**What you will do:** Check each line of the entries for "residues" and report the ones that have it.

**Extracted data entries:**
<<<<

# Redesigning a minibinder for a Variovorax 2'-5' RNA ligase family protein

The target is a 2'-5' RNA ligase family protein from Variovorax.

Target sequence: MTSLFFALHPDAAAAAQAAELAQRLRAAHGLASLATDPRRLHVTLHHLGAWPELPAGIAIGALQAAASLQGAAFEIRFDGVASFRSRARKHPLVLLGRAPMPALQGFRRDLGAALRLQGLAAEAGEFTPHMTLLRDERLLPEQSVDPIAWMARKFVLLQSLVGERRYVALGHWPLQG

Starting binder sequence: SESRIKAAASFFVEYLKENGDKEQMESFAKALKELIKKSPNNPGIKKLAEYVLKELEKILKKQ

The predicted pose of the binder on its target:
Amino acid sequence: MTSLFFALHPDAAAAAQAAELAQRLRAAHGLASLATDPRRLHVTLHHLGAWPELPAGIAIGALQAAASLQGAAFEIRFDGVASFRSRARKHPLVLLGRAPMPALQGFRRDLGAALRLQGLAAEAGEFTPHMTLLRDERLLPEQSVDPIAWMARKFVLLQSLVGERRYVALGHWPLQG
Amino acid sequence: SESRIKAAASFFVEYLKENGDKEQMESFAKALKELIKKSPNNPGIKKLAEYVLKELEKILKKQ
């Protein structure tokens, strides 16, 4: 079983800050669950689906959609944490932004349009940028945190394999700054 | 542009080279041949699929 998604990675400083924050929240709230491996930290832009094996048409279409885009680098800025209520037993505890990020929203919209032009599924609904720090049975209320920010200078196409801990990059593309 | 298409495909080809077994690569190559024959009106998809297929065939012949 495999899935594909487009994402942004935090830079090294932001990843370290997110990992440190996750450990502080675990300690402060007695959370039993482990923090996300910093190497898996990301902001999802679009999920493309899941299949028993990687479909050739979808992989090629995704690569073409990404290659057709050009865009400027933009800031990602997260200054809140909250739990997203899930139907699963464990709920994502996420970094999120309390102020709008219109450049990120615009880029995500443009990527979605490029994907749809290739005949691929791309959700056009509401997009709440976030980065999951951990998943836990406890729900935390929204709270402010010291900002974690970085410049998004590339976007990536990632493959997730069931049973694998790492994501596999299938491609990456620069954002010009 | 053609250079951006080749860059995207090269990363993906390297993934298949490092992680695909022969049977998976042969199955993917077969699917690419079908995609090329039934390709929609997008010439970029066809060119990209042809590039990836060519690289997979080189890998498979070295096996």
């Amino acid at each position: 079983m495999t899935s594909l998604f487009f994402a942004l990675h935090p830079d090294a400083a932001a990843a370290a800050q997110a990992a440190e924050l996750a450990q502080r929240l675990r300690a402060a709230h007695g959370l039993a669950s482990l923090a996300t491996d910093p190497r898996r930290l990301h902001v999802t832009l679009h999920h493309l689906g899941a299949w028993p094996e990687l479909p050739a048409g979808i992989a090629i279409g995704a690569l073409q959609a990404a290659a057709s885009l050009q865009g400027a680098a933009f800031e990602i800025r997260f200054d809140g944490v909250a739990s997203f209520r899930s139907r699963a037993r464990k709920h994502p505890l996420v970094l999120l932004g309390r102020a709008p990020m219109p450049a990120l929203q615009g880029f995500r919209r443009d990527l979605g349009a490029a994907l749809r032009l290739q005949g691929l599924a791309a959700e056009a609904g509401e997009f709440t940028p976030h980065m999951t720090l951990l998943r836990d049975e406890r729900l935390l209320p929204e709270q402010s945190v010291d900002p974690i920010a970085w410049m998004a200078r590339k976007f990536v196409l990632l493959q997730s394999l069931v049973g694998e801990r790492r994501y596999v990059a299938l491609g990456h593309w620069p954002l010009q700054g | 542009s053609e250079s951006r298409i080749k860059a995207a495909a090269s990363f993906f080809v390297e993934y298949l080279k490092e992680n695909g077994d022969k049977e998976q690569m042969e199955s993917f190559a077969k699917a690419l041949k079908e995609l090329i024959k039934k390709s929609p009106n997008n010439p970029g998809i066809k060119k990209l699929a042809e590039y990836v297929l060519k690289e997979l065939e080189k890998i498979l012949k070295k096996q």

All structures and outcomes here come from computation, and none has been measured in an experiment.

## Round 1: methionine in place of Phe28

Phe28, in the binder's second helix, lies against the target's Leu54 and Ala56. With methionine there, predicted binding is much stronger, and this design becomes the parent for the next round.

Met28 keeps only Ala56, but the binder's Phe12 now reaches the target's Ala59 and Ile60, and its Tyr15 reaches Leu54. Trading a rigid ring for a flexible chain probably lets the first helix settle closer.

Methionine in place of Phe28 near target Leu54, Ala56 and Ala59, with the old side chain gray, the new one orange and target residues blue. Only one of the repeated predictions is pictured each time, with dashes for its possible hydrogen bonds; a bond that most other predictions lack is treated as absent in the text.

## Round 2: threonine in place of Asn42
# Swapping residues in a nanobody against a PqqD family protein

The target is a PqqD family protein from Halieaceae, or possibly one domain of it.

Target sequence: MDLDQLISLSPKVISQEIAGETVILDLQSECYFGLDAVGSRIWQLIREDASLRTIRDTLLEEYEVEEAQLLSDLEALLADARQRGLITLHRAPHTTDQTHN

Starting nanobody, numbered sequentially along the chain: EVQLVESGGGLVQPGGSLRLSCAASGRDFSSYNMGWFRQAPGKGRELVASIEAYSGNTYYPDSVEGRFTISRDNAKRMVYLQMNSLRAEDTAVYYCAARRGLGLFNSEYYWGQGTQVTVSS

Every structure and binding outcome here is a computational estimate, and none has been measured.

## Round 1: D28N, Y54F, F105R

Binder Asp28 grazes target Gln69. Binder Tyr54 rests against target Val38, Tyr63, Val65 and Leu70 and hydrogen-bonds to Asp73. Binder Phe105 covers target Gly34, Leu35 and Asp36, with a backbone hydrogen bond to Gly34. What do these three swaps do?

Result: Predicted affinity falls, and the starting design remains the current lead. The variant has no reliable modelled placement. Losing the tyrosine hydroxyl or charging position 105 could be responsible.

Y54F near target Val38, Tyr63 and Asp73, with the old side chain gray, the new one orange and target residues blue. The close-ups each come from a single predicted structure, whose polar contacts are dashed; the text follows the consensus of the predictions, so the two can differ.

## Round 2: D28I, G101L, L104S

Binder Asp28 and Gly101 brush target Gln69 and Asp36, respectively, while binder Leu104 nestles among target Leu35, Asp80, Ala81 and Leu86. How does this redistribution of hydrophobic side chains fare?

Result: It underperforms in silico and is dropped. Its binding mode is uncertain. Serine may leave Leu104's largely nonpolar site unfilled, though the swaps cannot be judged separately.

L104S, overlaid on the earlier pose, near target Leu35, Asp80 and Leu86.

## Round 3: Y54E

>>>>

**Task solution:**
Methionine in place of Phe28 near target Leu54, Ala56 and Ala59, with the old side chain gray, the new one orange and target residues blue. Only one of the repeated predictions is pictured each time, with dashes for its possible hydrogen bonds; a bond that most other predictions lack is treated as absent in the text.
# Swapping residues in a nanobody against a PqqD family protein
Y54F near target Val38, Tyr63 and Asp73, with the old side chain gray, the new one orange and target residues blue. The close-ups each come from a single predicted structure, whose polar contacts are dashed; the text follows the consensus of the predictions, so the two can differ.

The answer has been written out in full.